Dear Brothers and Sisters in Christ,
As my brother bishops of the United States offer a statement on the fiftieth anniversary of Rev. Dr. Martin Luther King Jr.’s assassination, I believe that this provides us here in the Archdiocese of Detroit an opportunity for our own time of reflection. In 1963 in Detroit,Dr. King presented a challenge which still rings true today: “Nonviolence not only calls on its adherents to avoid physical violence, but it calls upon them to avoid internal violence of spirit. It calls on them to engage in that something called love.”
Racism is violence. It breeds private and public actions intended to diminish, deny, or –at its extreme –destroy one ethnic group’s dignity and its God-given right to be equals in the human family.In the Archdiocese of Detroit, we must never forget the generations of institutionalized racism and neglect that have happened here. God calls us to persevere in working to overcome that shameful past by the power of His grace.
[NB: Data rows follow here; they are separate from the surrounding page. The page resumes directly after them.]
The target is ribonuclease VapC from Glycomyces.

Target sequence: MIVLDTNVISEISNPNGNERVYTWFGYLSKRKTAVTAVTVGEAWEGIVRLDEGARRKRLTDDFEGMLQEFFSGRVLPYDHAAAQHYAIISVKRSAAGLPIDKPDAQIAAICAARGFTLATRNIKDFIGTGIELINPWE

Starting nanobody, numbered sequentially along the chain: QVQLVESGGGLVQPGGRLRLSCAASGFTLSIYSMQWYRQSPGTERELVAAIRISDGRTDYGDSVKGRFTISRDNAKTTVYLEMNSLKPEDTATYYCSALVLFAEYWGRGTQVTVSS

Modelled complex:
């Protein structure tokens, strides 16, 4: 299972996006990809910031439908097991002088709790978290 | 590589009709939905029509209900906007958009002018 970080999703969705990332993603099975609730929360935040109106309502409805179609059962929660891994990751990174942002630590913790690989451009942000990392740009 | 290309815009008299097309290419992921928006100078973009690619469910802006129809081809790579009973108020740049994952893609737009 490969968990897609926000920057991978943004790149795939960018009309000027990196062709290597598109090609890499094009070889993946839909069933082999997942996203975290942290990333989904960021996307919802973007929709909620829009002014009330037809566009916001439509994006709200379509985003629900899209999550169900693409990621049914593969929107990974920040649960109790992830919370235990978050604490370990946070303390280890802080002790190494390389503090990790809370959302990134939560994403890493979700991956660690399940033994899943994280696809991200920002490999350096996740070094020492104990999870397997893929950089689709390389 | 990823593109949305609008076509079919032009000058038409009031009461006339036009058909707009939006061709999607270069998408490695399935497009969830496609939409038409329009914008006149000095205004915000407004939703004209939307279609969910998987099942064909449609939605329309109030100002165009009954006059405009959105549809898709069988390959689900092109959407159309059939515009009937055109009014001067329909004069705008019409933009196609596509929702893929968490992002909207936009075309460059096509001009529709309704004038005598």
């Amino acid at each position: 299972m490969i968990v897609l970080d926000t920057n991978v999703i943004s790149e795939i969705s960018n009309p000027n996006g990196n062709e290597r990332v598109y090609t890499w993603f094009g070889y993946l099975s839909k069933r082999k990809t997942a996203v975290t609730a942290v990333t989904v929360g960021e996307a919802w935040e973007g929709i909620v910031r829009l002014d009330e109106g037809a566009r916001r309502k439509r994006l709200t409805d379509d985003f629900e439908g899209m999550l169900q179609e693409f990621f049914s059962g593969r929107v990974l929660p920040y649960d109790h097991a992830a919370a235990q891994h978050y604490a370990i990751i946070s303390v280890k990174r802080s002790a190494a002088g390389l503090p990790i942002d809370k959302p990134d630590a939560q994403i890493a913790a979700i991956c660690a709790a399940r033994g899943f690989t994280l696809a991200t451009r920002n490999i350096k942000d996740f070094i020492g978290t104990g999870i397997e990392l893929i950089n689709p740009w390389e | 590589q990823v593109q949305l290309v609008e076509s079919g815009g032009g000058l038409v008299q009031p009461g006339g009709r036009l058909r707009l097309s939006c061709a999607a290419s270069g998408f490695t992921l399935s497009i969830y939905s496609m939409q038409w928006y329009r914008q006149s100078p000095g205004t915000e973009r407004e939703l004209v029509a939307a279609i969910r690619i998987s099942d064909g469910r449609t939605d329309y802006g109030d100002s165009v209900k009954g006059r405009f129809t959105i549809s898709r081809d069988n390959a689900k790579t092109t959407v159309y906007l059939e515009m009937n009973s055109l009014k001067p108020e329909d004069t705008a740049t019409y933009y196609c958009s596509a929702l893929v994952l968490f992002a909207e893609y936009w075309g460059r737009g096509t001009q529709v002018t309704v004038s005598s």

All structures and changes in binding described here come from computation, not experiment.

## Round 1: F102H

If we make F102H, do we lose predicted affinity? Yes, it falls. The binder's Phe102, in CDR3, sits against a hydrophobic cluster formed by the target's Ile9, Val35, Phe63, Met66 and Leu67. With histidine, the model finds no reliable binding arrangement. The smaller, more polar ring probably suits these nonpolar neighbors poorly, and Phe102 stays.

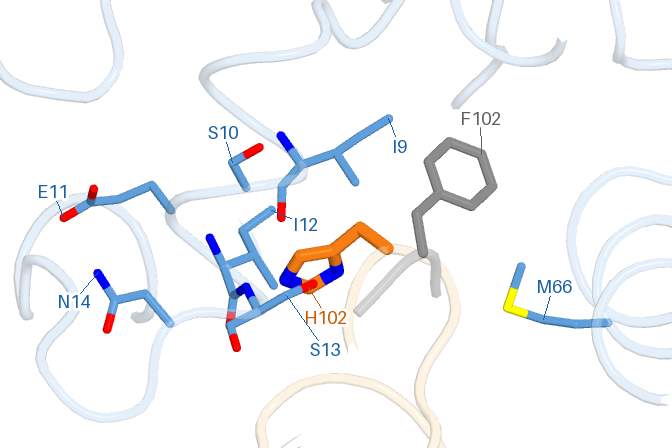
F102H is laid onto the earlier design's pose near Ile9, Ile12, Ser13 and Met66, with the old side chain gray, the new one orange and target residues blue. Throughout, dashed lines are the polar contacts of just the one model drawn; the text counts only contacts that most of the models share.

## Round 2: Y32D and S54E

At the same time, we acknowledge that in our community and elsewhere, violence presents itself in many forms–sometimes on a large and deadly scale. Closer to home, we see the weekly reports of the violent deaths of our neighbors and fellow citizens, young and old,in southeast Michigan.It is a terrible, unacceptable toll.
Our Holy Father, Pope Francis, frames the issue this way: “Intolerance must be confronted in all its forms: Wherever any minority is persecuted and marginalized because of its religious convictions or ethnic identity, the well being of society as a whole is endangered and each one of us must feel affected.
We honor the legacy of Dr.King when we cast aside all forms of violence. We must do this as we continue forward as a band of joyful, missionary disciples of Jesus.